* **EXTRACTED ENTRIES**:
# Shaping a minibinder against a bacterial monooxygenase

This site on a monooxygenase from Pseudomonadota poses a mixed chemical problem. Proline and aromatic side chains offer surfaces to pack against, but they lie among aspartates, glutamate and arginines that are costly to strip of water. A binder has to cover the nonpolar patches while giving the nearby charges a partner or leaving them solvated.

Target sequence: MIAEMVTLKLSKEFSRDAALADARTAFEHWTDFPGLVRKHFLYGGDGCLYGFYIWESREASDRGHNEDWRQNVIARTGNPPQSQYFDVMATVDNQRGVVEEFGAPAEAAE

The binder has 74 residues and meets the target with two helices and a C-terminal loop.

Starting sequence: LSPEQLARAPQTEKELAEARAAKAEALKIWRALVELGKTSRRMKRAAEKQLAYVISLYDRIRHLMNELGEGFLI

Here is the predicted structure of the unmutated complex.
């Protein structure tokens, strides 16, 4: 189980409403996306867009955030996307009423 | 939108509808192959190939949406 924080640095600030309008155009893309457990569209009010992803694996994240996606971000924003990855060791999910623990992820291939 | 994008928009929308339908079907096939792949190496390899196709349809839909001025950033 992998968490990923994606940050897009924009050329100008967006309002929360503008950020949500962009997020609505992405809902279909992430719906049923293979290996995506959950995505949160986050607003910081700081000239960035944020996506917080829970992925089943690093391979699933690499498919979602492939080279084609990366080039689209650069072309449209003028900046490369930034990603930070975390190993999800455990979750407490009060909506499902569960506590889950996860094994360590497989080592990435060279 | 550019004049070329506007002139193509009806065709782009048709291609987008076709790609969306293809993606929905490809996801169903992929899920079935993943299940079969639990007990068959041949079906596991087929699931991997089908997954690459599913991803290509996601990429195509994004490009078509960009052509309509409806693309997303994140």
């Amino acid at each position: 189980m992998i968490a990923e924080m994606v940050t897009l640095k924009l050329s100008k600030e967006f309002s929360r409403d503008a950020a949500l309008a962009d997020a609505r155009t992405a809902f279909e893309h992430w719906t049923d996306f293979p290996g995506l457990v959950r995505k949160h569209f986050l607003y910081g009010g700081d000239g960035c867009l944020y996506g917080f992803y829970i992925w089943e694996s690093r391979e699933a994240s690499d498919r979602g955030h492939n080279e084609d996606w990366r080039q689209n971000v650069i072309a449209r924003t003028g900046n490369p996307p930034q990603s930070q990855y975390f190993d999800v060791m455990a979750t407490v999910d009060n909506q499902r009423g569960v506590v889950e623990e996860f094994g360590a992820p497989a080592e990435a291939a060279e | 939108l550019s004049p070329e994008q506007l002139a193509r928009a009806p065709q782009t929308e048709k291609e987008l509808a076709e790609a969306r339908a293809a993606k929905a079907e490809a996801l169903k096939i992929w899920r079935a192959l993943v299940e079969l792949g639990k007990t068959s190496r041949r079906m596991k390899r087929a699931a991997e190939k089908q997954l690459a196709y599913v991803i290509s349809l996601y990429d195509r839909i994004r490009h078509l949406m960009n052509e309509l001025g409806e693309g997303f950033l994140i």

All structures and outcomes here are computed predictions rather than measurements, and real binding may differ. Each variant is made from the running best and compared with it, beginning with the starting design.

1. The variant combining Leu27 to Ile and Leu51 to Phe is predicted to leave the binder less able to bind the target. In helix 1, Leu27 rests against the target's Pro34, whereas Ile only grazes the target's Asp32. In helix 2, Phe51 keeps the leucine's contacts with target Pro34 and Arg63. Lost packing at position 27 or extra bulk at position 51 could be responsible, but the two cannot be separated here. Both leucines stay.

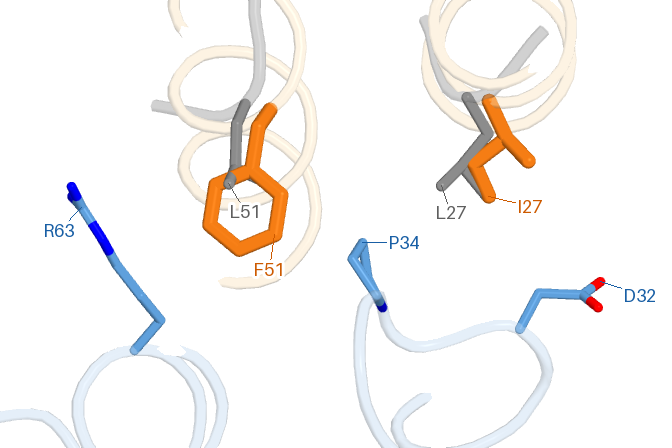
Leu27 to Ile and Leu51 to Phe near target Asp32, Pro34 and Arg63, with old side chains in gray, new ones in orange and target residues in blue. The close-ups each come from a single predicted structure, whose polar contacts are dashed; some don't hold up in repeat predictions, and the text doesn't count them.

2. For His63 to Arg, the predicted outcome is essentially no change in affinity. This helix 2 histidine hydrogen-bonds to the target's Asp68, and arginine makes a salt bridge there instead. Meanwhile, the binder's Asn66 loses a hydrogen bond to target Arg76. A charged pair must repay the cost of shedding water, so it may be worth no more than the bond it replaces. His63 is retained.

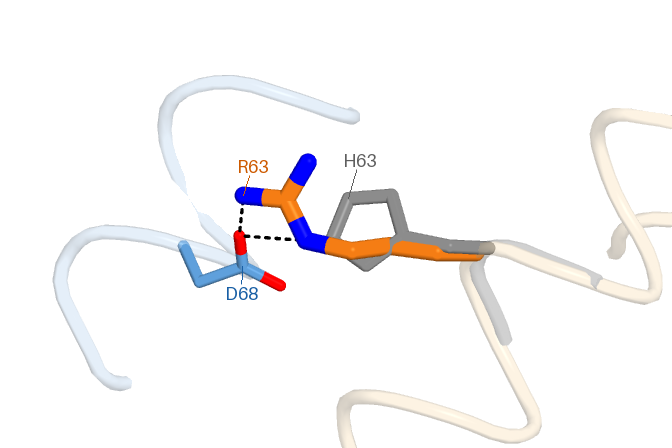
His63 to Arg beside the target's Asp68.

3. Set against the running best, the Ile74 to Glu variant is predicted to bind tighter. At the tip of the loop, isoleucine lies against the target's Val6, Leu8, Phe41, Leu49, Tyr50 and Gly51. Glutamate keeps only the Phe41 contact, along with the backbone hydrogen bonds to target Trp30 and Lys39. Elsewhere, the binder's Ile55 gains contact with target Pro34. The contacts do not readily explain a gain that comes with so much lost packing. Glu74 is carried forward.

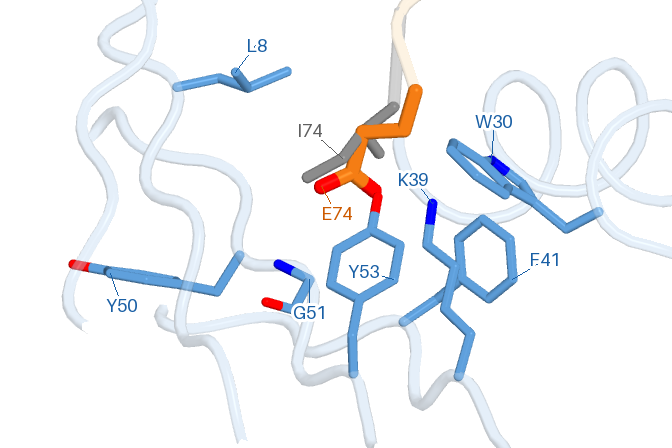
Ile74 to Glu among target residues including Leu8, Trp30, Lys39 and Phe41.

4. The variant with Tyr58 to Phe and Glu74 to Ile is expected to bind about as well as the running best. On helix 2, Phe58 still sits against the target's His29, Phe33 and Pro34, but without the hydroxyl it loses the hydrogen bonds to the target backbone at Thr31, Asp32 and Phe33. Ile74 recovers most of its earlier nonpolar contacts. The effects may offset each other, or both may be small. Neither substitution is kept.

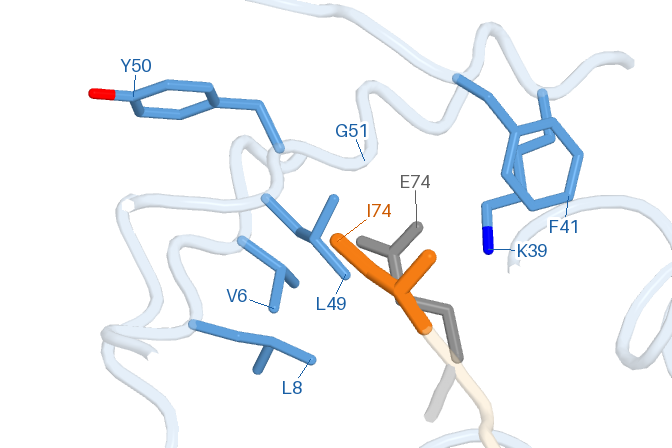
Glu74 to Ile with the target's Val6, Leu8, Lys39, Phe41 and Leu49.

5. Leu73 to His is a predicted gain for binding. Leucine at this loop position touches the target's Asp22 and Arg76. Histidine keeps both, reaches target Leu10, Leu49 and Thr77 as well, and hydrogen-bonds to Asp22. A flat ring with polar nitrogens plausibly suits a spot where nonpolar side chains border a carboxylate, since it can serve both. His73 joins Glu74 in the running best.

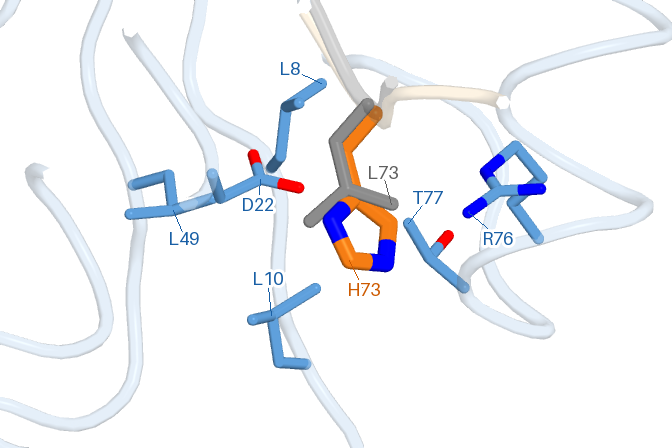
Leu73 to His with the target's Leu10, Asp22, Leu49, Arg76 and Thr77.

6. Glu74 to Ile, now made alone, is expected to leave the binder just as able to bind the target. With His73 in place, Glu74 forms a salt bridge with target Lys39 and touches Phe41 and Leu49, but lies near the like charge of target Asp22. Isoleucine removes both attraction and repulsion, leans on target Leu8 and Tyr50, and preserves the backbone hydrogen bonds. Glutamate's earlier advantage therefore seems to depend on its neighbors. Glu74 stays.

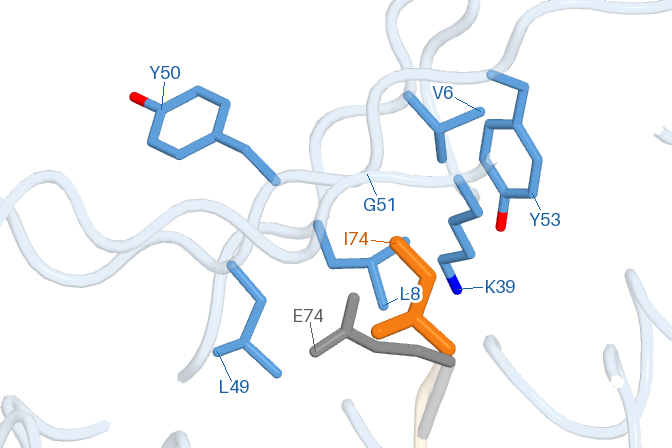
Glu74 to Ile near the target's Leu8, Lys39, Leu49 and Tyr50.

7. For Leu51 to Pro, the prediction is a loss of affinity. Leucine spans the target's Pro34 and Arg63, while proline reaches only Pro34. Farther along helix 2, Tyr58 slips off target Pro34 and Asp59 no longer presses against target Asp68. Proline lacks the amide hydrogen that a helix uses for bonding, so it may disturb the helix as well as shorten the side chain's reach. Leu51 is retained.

* **WHAT YOU SHOULD DO**: Pictures aside, return all of the material exactly as written.

* **RESULT BELOW**:
# Shaping a minibinder against a bacterial monooxygenase

This site on a monooxygenase from Pseudomonadota poses a mixed chemical problem. Proline and aromatic side chains offer surfaces to pack against, but they lie among aspartates, glutamate and arginines that are costly to strip of water. A binder has to cover the nonpolar patches while giving the nearby charges a partner or leaving them solvated.

Target sequence: MIAEMVTLKLSKEFSRDAALADARTAFEHWTDFPGLVRKHFLYGGDGCLYGFYIWESREASDRGHNEDWRQNVIARTGNPPQSQYFDVMATVDNQRGVVEEFGAPAEAAE

The binder has 74 residues and meets the target with two helices and a C-terminal loop.

Starting sequence: LSPEQLARAPQTEKELAEARAAKAEALKIWRALVELGKTSRRMKRAAEKQLAYVISLYDRIRHLMNELGEGFLI

Here is the predicted structure of the unmutated complex.
């Protein structure tokens, strides 16, 4: 189980409403996306867009955030996307009423 | 939108509808192959190939949406 924080640095600030309008155009893309457990569209009010992803694996994240996606971000924003990855060791999910623990992820291939 | 994008928009929308339908079907096939792949190496390899196709349809839909001025950033 992998968490990923994606940050897009924009050329100008967006309002929360503008950020949500962009997020609505992405809902279909992430719906049923293979290996995506959950995505949160986050607003910081700081000239960035944020996506917080829970992925089943690093391979699933690499498919979602492939080279084609990366080039689209650069072309449209003028900046490369930034990603930070975390190993999800455990979750407490009060909506499902569960506590889950996860094994360590497989080592990435060279 | 550019004049070329506007002139193509009806065709782009048709291609987008076709790609969306293809993606929905490809996801169903992929899920079935993943299940079969639990007990068959041949079906596991087929699931991997089908997954690459599913991803290509996601990429195509994004490009078509960009052509309509409806693309997303994140």
């Amino acid at each position: 189980m992998i968490a990923e924080m994606v940050t897009l640095k924009l050329s100008k600030e967006f309002s929360r409403d503008a950020a949500l309008a962009d997020a609505r155009t992405a809902f279909e893309h992430w719906t049923d996306f293979p290996g995506l457990v959950r995505k949160h569209f986050l607003y910081g009010g700081d000239g960035c867009l944020y996506g917080f992803y829970i992925w089943e694996s690093r391979e699933a994240s690499d498919r979602g955030h492939n080279e084609d996606w990366r080039q689209n971000v650069i072309a449209r924003t003028g900046n490369p996307p930034q990603s930070q990855y975390f190993d999800v060791m455990a979750t407490v999910d009060n909506q499902r009423g569960v506590v889950e623990e996860f094994g360590a992820p497989a080592e990435a291939a060279e | 939108l550019s004049p070329e994008q506007l002139a193509r928009a009806p065709q782009t929308e048709k291609e987008l509808a076709e790609a969306r339908a293809a993606k929905a079907e490809a996801l169903k096939i992929w899920r079935a192959l993943v299940e079969l792949g639990k007990t068959s190496r041949r079906m596991k390899r087929a699931a991997e190939k089908q997954l690459a196709y599913v991803i290509s349809l996601y990429d195509r839909i994004r490009h078509l949406m960009n052509e309509l001025g409806e693309g997303f950033l994140i």

All structures and outcomes here are computed predictions rather than measurements, and real binding may differ. Each variant is made from the running best and compared with it, beginning with the starting design.

1. The variant combining Leu27 to Ile and Leu51 to Phe is predicted to leave the binder less able to bind the target. In helix 1, Leu27 rests against the target's Pro34, whereas Ile only grazes the target's Asp32. In helix 2, Phe51 keeps the leucine's contacts with target Pro34 and Arg63. Lost packing at position 27 or extra bulk at position 51 could be responsible, but the two cannot be separated here. Both leucines stay.

Leu27 to Ile and Leu51 to Phe near target Asp32, Pro34 and Arg63, with old side chains in gray, new ones in orange and target residues in blue. The close-ups each come from a single predicted structure, whose polar contacts are dashed; some don't hold up in repeat predictions, and the text doesn't count them.

2. For His63 to Arg, the predicted outcome is essentially no change in affinity. This helix 2 histidine hydrogen-bonds to the target's Asp68, and arginine makes a salt bridge there instead. Meanwhile, the binder's Asn66 loses a hydrogen bond to target Arg76. A charged pair must repay the cost of shedding water, so it may be worth no more than the bond it replaces. His63 is retained.

His63 to Arg beside the target's Asp68.

3. Set against the running best, the Ile74 to Glu variant is predicted to bind tighter. At the tip of the loop, isoleucine lies against the target's Val6, Leu8, Phe41, Leu49, Tyr50 and Gly51. Glutamate keeps only the Phe41 contact, along with the backbone hydrogen bonds to target Trp30 and Lys39. Elsewhere, the binder's Ile55 gains contact with target Pro34. The contacts do not readily explain a gain that comes with so much lost packing. Glu74 is carried forward.

Ile74 to Glu among target residues including Leu8, Trp30, Lys39 and Phe41.

4. The variant with Tyr58 to Phe and Glu74 to Ile is expected to bind about as well as the running best. On helix 2, Phe58 still sits against the target's His29, Phe33 and Pro34, but without the hydroxyl it loses the hydrogen bonds to the target backbone at Thr31, Asp32 and Phe33. Ile74 recovers most of its earlier nonpolar contacts. The effects may offset each other, or both may be small. Neither substitution is kept.

Glu74 to Ile with the target's Val6, Leu8, Lys39, Phe41 and Leu49.

5. Leu73 to His is a predicted gain for binding. Leucine at this loop position touches the target's Asp22 and Arg76. Histidine keeps both, reaches target Leu10, Leu49 and Thr77 as well, and hydrogen-bonds to Asp22. A flat ring with polar nitrogens plausibly suits a spot where nonpolar side chains border a carboxylate, since it can serve both. His73 joins Glu74 in the running best.

Leu73 to His with the target's Leu10, Asp22, Leu49, Arg76 and Thr77.

6. Glu74 to Ile, now made alone, is expected to leave the binder just as able to bind the target. With His73 in place, Glu74 forms a salt bridge with target Lys39 and touches Phe41 and Leu49, but lies near the like charge of target Asp22. Isoleucine removes both attraction and repulsion, leans on target Leu8 and Tyr50, and preserves the backbone hydrogen bonds. Glutamate's earlier advantage therefore seems to depend on its neighbors. Glu74 stays.

Glu74 to Ile near the target's Leu8, Lys39, Leu49 and Tyr50.

7. For Leu51 to Pro, the prediction is a loss of affinity. Leucine spans the target's Pro34 and Arg63, while proline reaches only Pro34. Farther along helix 2, Tyr58 slips off target Pro34 and Asp59 no longer presses against target Asp68. Proline lacks the amide hydrogen that a helix uses for bonding, so it may disturb the helix as well as shorten the side chain's reach. Leu51 is retained.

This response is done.